BRIEF
Below are some records; copy each line in them that contains "gray".

══ DATA EXCERPTS

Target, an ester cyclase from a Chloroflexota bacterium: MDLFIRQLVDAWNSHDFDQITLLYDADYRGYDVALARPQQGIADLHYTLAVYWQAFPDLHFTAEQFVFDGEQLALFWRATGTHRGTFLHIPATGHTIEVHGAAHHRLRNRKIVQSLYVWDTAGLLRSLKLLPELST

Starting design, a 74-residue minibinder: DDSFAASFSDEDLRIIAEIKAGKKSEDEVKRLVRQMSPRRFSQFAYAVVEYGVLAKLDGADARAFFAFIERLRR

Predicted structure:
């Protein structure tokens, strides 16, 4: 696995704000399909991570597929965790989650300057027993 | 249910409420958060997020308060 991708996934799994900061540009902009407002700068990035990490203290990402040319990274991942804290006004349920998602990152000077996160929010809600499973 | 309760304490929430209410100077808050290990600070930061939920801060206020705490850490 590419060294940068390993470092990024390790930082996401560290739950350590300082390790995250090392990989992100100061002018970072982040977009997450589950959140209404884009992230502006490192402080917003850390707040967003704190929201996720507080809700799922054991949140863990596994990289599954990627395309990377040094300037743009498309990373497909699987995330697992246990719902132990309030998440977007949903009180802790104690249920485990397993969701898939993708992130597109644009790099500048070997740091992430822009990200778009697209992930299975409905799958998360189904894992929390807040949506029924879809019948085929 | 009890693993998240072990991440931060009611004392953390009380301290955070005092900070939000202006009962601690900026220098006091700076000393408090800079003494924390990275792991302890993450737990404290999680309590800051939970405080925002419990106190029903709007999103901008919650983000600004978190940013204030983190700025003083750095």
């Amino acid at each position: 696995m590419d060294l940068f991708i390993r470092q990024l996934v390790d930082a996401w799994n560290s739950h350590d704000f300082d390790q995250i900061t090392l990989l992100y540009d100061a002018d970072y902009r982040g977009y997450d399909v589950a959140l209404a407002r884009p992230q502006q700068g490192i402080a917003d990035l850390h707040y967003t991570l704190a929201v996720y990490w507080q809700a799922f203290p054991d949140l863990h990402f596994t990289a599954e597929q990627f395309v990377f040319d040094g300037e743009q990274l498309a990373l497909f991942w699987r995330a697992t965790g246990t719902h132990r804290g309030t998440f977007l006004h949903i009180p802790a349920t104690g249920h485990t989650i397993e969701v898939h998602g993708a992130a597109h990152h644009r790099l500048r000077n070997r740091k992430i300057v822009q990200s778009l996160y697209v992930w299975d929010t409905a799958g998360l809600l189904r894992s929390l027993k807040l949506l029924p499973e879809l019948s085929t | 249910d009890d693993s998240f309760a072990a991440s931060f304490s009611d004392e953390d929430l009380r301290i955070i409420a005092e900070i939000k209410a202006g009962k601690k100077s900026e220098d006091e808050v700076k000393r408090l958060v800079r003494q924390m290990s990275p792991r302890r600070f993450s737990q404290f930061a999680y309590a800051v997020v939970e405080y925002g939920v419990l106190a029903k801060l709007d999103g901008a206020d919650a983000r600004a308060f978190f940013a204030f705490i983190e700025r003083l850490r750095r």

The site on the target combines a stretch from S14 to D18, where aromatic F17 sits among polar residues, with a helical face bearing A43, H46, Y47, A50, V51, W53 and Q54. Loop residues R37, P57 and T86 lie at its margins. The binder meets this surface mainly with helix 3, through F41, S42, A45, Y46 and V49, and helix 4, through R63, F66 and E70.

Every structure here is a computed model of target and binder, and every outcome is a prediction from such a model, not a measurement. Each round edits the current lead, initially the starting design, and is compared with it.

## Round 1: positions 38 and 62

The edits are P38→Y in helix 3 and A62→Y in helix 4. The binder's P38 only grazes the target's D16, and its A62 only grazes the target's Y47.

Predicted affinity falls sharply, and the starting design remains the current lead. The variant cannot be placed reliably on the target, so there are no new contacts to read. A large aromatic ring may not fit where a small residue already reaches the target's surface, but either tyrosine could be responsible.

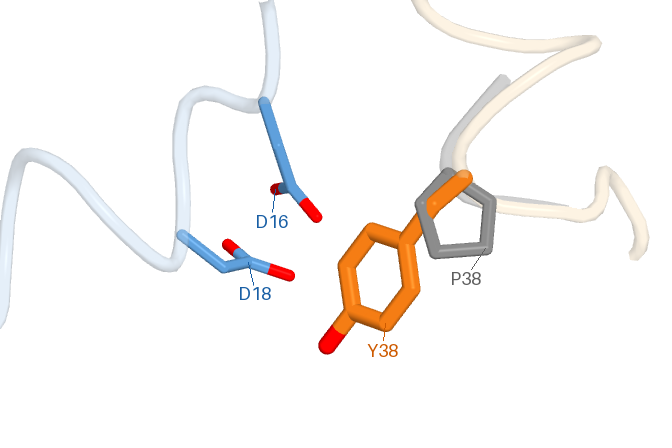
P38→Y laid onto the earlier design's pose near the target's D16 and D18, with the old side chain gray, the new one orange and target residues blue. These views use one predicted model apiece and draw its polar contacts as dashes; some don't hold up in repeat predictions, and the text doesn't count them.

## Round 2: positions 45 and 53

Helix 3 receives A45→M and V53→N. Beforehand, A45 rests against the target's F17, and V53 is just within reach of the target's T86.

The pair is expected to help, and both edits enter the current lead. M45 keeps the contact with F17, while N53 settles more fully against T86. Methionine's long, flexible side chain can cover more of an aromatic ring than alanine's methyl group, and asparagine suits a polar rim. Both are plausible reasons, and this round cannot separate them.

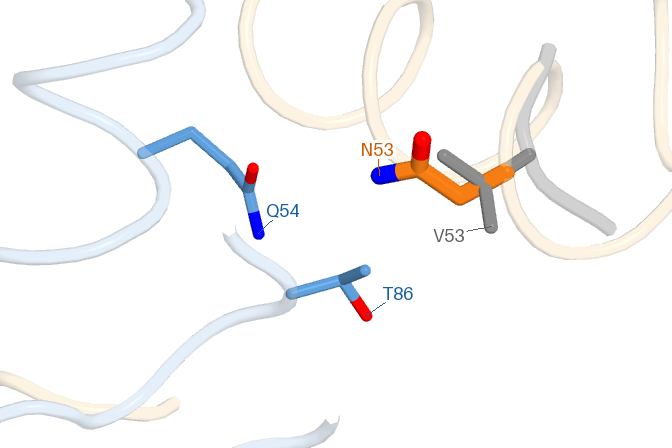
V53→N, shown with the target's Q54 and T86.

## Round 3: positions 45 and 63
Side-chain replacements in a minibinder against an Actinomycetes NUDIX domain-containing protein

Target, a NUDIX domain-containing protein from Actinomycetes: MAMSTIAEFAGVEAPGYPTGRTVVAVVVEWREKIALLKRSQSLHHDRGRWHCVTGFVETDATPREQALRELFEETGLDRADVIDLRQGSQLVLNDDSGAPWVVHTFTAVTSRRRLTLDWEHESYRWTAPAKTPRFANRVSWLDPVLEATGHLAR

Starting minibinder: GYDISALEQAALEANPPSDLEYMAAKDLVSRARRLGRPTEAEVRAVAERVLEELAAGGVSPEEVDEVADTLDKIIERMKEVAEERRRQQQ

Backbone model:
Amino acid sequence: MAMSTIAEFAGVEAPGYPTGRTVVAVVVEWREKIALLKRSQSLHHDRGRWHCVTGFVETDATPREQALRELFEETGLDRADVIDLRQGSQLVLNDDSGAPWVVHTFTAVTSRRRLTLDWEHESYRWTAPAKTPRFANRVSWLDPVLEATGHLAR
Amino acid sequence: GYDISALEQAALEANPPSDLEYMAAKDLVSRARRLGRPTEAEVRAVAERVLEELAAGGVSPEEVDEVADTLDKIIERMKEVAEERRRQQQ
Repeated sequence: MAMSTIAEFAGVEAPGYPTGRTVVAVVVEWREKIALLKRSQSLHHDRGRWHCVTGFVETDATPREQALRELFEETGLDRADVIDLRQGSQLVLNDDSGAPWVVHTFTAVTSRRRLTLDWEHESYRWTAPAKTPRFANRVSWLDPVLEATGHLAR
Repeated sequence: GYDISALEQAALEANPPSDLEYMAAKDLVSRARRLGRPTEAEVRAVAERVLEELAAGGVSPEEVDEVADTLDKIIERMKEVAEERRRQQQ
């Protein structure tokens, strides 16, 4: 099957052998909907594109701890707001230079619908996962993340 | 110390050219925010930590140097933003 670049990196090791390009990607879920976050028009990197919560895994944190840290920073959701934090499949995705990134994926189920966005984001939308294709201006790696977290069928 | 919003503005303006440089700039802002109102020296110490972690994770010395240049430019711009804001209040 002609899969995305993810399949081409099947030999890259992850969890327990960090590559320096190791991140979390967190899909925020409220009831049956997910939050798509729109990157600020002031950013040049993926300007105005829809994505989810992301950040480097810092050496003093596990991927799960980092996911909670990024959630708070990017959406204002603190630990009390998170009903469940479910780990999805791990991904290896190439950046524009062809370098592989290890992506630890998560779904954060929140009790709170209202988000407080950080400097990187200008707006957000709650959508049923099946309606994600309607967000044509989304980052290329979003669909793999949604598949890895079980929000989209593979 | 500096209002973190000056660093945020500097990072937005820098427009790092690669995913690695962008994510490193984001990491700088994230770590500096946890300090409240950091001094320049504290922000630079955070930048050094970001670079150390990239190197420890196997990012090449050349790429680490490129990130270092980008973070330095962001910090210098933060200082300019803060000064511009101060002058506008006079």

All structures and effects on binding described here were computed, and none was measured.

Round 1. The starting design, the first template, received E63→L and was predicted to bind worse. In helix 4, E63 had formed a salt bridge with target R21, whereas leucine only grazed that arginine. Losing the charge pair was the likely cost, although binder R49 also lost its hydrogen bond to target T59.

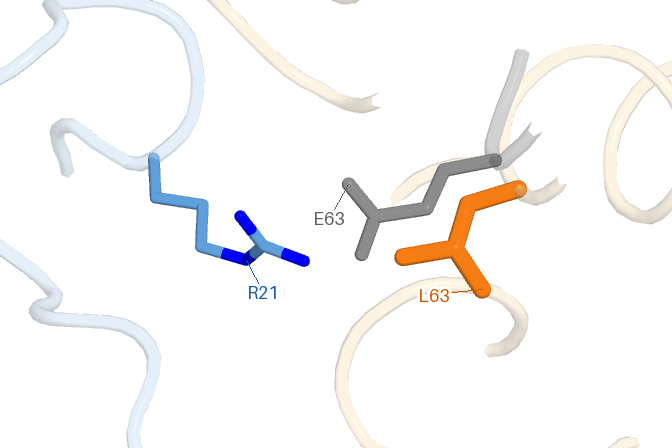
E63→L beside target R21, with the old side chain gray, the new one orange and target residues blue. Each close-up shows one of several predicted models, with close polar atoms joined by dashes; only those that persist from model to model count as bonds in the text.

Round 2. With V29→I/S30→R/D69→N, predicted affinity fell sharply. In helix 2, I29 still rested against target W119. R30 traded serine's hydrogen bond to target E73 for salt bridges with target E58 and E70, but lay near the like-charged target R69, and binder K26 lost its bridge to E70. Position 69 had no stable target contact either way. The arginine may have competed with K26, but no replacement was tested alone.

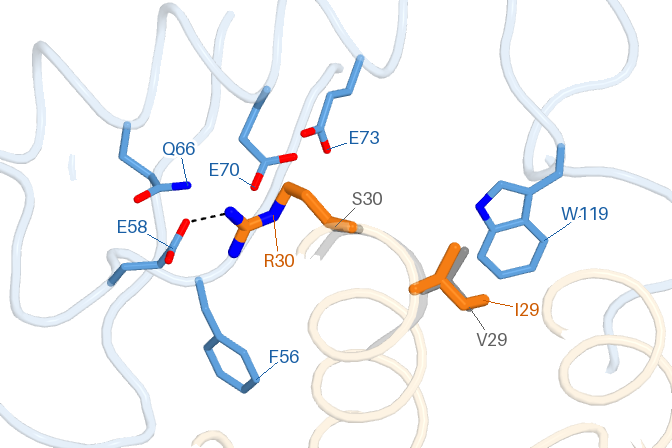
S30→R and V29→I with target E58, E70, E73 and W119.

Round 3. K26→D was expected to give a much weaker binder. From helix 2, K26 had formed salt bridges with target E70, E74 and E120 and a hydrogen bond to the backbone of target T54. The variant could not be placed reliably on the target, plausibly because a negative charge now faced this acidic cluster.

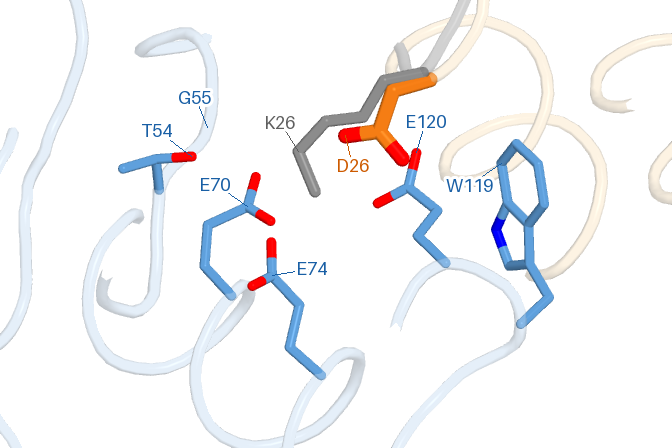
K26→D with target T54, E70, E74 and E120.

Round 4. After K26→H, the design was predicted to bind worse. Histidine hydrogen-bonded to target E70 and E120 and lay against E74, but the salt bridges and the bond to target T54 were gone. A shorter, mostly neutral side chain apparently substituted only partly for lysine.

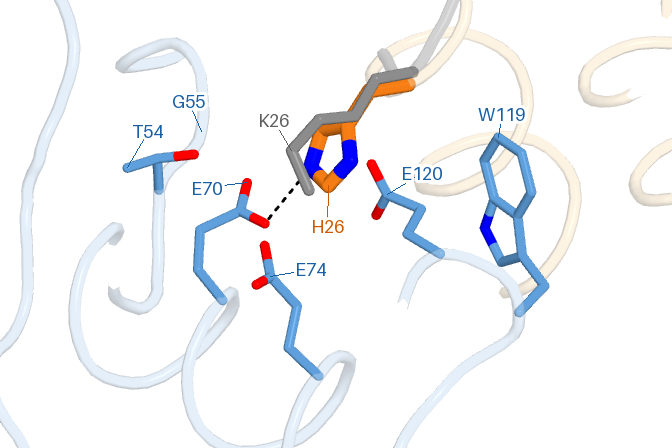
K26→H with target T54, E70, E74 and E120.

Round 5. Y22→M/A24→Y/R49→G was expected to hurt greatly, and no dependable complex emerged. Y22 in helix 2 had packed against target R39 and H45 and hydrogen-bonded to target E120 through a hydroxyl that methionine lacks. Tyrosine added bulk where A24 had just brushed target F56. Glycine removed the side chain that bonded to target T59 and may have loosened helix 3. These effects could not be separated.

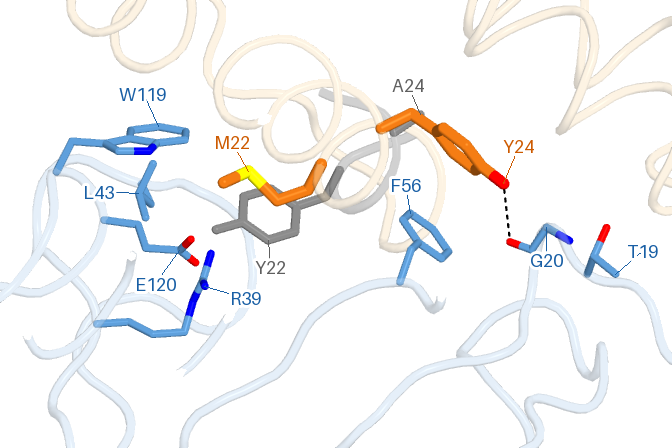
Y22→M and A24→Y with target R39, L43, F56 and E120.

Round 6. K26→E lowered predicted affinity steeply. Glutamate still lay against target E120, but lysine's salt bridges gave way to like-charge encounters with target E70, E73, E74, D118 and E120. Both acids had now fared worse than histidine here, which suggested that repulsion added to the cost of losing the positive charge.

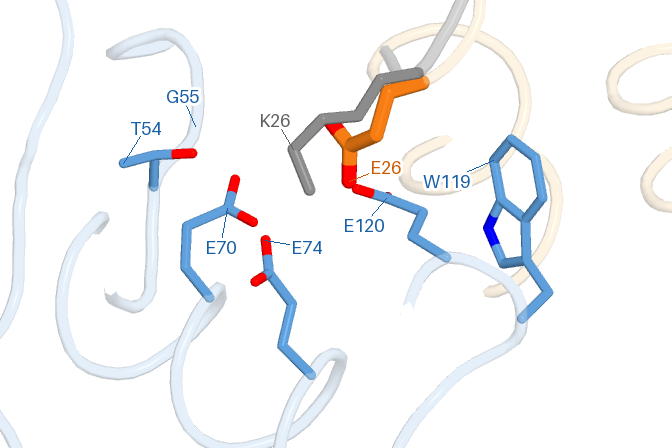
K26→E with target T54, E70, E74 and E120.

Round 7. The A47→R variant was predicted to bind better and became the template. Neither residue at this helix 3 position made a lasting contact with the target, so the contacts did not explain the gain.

════

ANSWER SECTION
P38→Y laid onto the earlier design's pose near the target's D16 and D18, with the old side chain gray, the new one orange and target residues blue. These views use one predicted model apiece and draw its polar contacts as dashes; some don't hold up in repeat predictions, and the text doesn't count them.
E63→L beside target R21, with the old side chain gray, the new one orange and target residues blue. Each close-up shows one of several predicted models, with close polar atoms joined by dashes; only those that persist from model to model count as bonds in the text.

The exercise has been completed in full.